*What you will do*.
Which lines in the data contain the word "only"? Please copy each of them.

*Information provided*.
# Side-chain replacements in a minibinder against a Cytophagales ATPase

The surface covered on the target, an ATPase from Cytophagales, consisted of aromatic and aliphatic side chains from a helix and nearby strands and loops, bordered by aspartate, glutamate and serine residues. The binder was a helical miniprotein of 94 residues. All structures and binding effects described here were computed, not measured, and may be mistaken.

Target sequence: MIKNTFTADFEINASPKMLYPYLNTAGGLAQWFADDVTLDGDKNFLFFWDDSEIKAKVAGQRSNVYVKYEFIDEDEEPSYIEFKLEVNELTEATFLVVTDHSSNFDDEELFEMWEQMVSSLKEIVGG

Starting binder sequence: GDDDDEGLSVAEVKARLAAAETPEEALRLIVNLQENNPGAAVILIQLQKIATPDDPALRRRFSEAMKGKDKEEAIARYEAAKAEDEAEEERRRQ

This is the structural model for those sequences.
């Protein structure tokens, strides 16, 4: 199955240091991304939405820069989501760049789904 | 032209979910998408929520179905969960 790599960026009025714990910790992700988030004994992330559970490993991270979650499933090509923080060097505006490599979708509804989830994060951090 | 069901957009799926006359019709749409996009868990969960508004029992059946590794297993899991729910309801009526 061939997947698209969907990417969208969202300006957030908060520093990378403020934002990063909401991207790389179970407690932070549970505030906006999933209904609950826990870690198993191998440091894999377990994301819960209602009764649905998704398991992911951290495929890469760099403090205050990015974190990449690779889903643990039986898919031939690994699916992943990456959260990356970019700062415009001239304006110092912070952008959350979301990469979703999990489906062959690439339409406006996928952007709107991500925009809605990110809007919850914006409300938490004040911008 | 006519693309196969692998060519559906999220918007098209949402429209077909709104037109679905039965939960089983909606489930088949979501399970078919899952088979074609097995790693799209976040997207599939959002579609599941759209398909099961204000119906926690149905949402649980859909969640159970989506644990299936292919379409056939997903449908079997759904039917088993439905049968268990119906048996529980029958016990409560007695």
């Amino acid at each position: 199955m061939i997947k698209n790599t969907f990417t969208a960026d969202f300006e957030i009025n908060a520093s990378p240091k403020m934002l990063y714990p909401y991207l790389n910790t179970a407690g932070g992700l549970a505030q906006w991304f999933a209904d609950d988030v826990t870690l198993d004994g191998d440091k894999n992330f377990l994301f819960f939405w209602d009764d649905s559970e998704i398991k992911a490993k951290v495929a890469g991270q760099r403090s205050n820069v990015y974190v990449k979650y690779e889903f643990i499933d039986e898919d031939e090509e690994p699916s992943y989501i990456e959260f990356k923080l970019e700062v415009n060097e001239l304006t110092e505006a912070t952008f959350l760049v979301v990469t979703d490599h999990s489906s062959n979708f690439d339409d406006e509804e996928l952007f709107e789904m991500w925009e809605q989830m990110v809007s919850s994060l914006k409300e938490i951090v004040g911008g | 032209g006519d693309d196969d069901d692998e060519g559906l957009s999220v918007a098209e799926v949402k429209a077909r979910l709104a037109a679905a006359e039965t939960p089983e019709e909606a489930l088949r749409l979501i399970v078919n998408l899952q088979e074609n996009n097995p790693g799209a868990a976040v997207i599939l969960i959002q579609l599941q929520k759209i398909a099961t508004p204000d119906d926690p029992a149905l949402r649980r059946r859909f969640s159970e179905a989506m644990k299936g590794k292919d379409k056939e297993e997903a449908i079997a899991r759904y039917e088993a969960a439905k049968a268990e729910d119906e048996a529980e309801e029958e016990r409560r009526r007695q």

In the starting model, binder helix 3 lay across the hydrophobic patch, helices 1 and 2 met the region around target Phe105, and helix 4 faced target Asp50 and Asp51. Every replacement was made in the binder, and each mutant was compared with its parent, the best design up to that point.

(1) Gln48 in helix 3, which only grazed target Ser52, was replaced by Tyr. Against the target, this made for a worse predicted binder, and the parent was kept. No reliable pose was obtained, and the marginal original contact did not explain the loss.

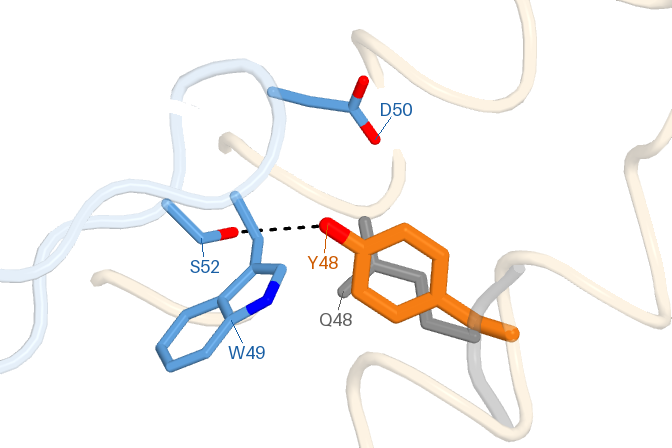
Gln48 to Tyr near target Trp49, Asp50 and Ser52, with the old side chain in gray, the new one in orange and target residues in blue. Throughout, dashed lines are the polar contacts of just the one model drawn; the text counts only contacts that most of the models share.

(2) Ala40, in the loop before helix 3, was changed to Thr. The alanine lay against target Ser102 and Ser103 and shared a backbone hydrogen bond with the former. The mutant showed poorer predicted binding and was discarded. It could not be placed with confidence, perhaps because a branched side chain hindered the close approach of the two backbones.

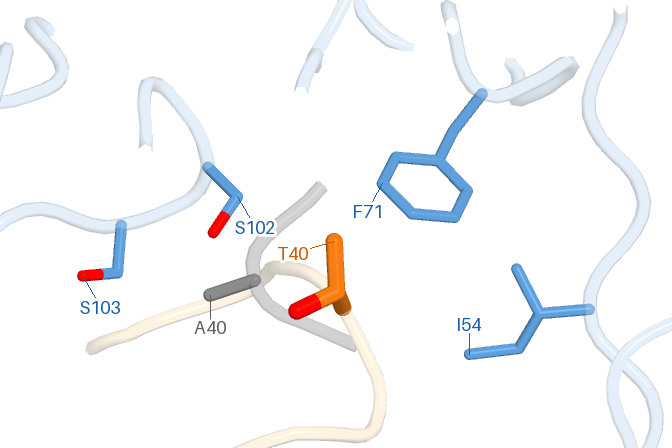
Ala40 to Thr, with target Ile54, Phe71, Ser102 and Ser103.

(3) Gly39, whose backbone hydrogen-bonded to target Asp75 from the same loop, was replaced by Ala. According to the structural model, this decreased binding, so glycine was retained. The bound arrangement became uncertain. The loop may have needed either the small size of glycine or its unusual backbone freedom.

*Worked solution*.
(1) Gln48 in helix 3, which only grazed target Ser52, was replaced by Tyr. Against the target, this made for a worse predicted binder, and the parent was kept. No reliable pose was obtained, and the marginal original contact did not explain the loss.
Gln48 to Tyr near target Trp49, Asp50 and Ser52, with the old side chain in gray, the new one in orange and target residues in blue. Throughout, dashed lines are the polar contacts of just the one model drawn; the text counts only contacts that most of the models share.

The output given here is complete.